Kyle Lake, son of David and Shirley Lake, was a pastor in Waco whose life was tragically cut short. One Sunday morning, as he was preparing to baptize one of the church members, Kyle was fatally electrocuted in the baptismal.
While I never met Kyle personally, his legacy is one that continues to live on forever. Kyle was about being relevant. He had a passion for reaching out to those who wouldn’t normally go to church. Kyle knew what it meant to live with urgency as he constantly looked for ways to advance the message of the gospel into uncharted waters. He radiated joy from his heart each day and lived each day to the fullest.
The very last sermon that Kyle was supposed to preach on that Sunday, was found following that tragic event. A section from the sermon read:
On a crystal clear, breezy 70-degree day, roll down the windows and feel the wind against your skin. Feel the warmth of the sun. If you run, then allow those first few breaths of the cool autumn day to freeze your lungs…and do not just be alarmed, be alive. Get knee deep in a novel and lose track of time. If you bike, pedal hard. And if you crash, then crash well. Feel the satisfaction of a job well done, a paper well written, a project thoroughly completed, a play well performed. If you must wipe the snot from your 3-year old’s nose, don’t be disgusted if the Kleenex didn’t catch it all, because soon he’ll be wiping his own. If you’ve recently experienced loss, then grieve and grieve well. At the table with friends and family… laugh. If you’re eating and laughing at the same time, then you might as well laugh until you puke. And if you eat, then smell; the aromas are not impediments to your day; steak on the grill, coffee beans freshly ground, cookies in the oven. And taste…taste every ounce of flavor. Taste every ounce of friendship. Taste every ounce of life. Because it is most definitely a gift.
I don’t find it coincidental that this message was written just before his last day on earth. Because, again…Kyle lived with urgency. Urgency to love his family; urgency to love others; and urgency to love Jesus.

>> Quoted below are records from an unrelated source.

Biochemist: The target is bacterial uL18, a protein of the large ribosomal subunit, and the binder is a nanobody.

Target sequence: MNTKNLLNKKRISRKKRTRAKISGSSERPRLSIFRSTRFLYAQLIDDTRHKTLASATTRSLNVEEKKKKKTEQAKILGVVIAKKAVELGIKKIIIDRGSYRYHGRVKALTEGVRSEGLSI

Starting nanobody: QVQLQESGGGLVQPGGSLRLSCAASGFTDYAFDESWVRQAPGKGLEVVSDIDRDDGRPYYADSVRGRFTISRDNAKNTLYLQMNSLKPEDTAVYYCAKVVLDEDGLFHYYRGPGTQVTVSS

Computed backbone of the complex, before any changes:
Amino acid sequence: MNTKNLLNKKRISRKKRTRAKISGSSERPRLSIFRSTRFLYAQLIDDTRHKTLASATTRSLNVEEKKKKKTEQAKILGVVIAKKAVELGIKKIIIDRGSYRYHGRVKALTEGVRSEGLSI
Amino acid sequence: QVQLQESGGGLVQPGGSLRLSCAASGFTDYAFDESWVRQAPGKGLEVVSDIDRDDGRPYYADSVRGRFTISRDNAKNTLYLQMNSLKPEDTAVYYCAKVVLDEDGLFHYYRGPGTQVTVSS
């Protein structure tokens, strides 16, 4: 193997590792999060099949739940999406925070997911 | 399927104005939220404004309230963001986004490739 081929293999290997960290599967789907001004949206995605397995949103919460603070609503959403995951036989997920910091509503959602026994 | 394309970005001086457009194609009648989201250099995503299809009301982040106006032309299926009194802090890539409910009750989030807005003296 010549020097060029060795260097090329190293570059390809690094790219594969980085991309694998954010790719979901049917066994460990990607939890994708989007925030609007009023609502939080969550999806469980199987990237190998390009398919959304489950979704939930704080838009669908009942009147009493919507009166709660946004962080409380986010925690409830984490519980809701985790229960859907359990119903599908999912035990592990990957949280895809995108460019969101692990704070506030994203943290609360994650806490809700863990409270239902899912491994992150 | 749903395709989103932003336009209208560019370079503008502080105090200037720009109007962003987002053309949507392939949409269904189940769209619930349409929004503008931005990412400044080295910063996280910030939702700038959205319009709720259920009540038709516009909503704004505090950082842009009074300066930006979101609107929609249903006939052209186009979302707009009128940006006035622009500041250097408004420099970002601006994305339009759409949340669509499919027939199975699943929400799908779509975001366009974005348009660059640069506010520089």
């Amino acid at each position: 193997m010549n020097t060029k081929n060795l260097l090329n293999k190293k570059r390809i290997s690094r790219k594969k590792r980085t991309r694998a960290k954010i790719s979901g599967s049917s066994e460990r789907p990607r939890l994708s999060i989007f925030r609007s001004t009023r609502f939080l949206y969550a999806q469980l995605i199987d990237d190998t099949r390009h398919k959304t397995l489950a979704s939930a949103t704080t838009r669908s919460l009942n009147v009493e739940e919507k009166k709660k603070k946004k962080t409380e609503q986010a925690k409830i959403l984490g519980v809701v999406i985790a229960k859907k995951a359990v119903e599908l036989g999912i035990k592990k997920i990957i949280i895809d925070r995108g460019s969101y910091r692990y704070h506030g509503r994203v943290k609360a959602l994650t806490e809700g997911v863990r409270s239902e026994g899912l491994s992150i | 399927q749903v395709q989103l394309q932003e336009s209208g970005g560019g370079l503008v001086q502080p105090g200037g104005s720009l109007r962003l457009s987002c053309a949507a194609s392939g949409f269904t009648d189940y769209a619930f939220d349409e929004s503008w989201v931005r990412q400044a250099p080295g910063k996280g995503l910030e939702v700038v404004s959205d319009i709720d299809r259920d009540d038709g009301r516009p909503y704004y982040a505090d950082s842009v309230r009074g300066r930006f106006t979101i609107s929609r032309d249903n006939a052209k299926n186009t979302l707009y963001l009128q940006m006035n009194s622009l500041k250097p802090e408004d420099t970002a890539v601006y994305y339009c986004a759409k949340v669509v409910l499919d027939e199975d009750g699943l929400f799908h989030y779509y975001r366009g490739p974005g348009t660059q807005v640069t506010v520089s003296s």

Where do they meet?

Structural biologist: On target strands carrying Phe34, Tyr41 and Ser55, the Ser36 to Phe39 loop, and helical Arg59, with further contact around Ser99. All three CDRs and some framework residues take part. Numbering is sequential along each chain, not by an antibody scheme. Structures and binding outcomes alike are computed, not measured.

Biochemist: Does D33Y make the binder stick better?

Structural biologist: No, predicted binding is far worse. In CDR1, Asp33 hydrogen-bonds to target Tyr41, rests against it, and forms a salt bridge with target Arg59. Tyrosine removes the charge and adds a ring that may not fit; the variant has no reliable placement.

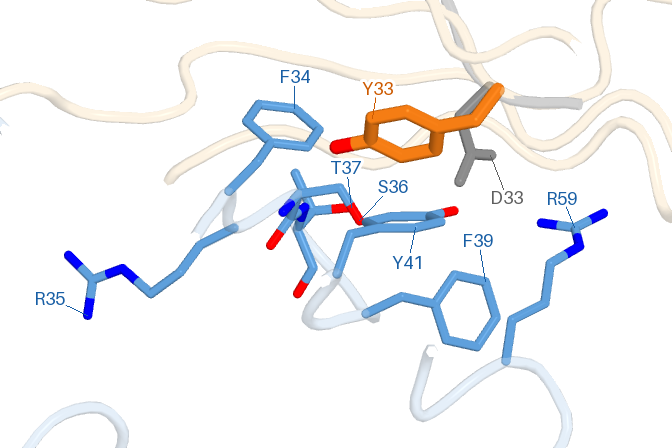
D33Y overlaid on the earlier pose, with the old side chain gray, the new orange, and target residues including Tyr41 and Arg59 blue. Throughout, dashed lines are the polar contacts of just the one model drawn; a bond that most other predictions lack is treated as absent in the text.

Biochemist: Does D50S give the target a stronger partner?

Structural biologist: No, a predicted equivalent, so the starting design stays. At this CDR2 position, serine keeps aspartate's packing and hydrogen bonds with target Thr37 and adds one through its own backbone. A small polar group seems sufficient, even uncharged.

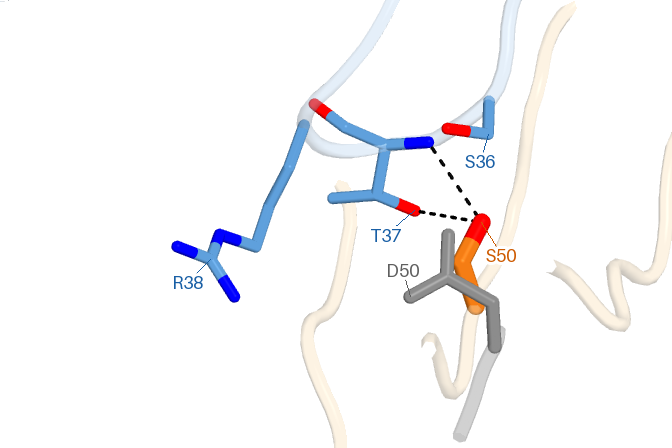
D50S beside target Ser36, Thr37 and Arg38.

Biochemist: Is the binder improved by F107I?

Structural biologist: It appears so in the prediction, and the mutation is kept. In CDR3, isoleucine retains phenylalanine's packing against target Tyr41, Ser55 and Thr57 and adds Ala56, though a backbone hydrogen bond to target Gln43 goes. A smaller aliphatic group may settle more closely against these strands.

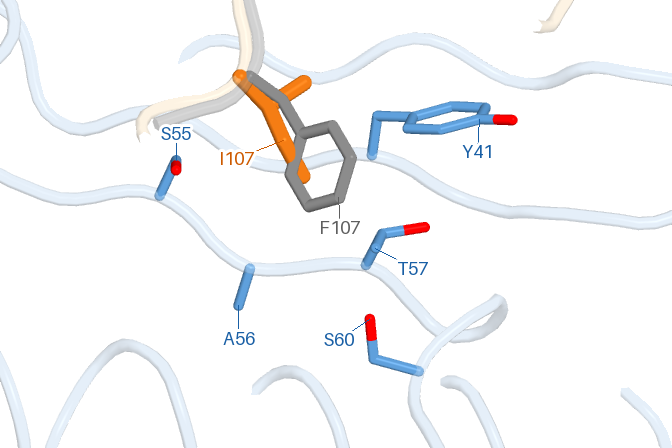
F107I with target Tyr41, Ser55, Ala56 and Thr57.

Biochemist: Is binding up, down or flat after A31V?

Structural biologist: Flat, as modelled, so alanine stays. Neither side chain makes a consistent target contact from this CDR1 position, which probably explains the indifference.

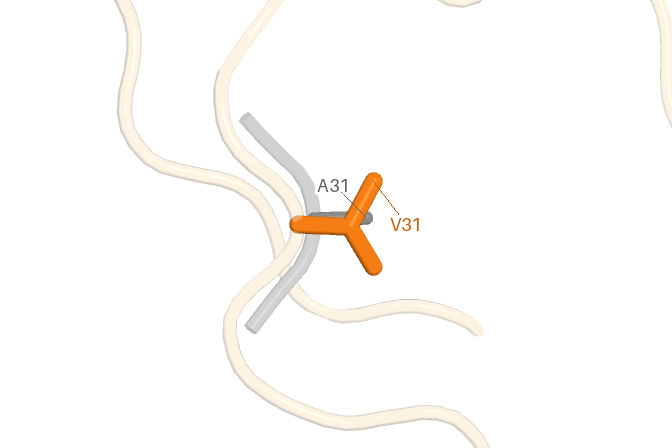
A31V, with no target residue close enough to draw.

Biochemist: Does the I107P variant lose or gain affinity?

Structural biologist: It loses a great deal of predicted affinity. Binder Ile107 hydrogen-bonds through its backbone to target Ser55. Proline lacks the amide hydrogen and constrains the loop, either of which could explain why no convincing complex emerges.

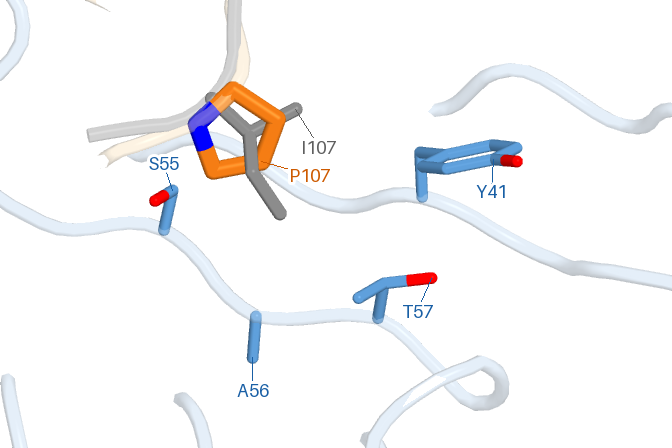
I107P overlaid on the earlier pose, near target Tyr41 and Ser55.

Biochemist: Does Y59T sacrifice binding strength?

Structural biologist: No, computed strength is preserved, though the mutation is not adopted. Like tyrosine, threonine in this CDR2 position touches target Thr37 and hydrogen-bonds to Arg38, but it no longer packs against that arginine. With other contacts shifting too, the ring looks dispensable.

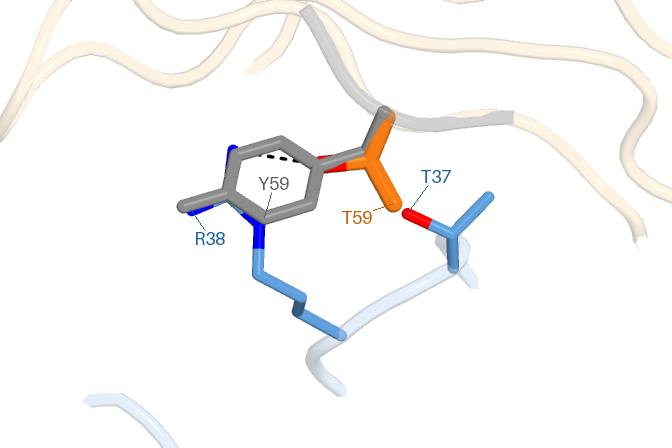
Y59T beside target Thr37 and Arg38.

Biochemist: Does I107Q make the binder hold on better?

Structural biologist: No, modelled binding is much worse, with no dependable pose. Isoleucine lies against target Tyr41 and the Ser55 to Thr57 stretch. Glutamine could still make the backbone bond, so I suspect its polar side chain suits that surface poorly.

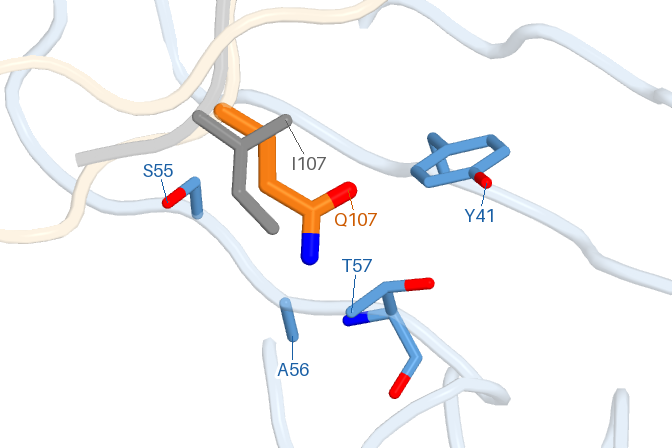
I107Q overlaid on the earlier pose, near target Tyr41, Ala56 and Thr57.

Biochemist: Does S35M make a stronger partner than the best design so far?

To see each day as a gift…and to cherish the small things – the small moments – he had been given during his short time.
What is holding you back from living with urgency? What steps do you need to take to live like it was your last? Maybe it’s spending more time with your children or spouse. Maybe it’s improving a relationship you’ve been neglecting. Maybe it’s picking up that new hobby that you’ve always wanted to do. Or, maybe it’s getting your heart right with Jesus.
Whatever it may be, my prayer for each of us this month is that we see today as a gift. That we see it as a blank page, as an opportunity to write a story that will leave a legacy long after we are gone. And that we live with a sense of urgency, understanding tomorrow is never guaranteed.
You have a blank page ahead of you. What do you plan to write?
And as you write your story, always remember you can do hard things.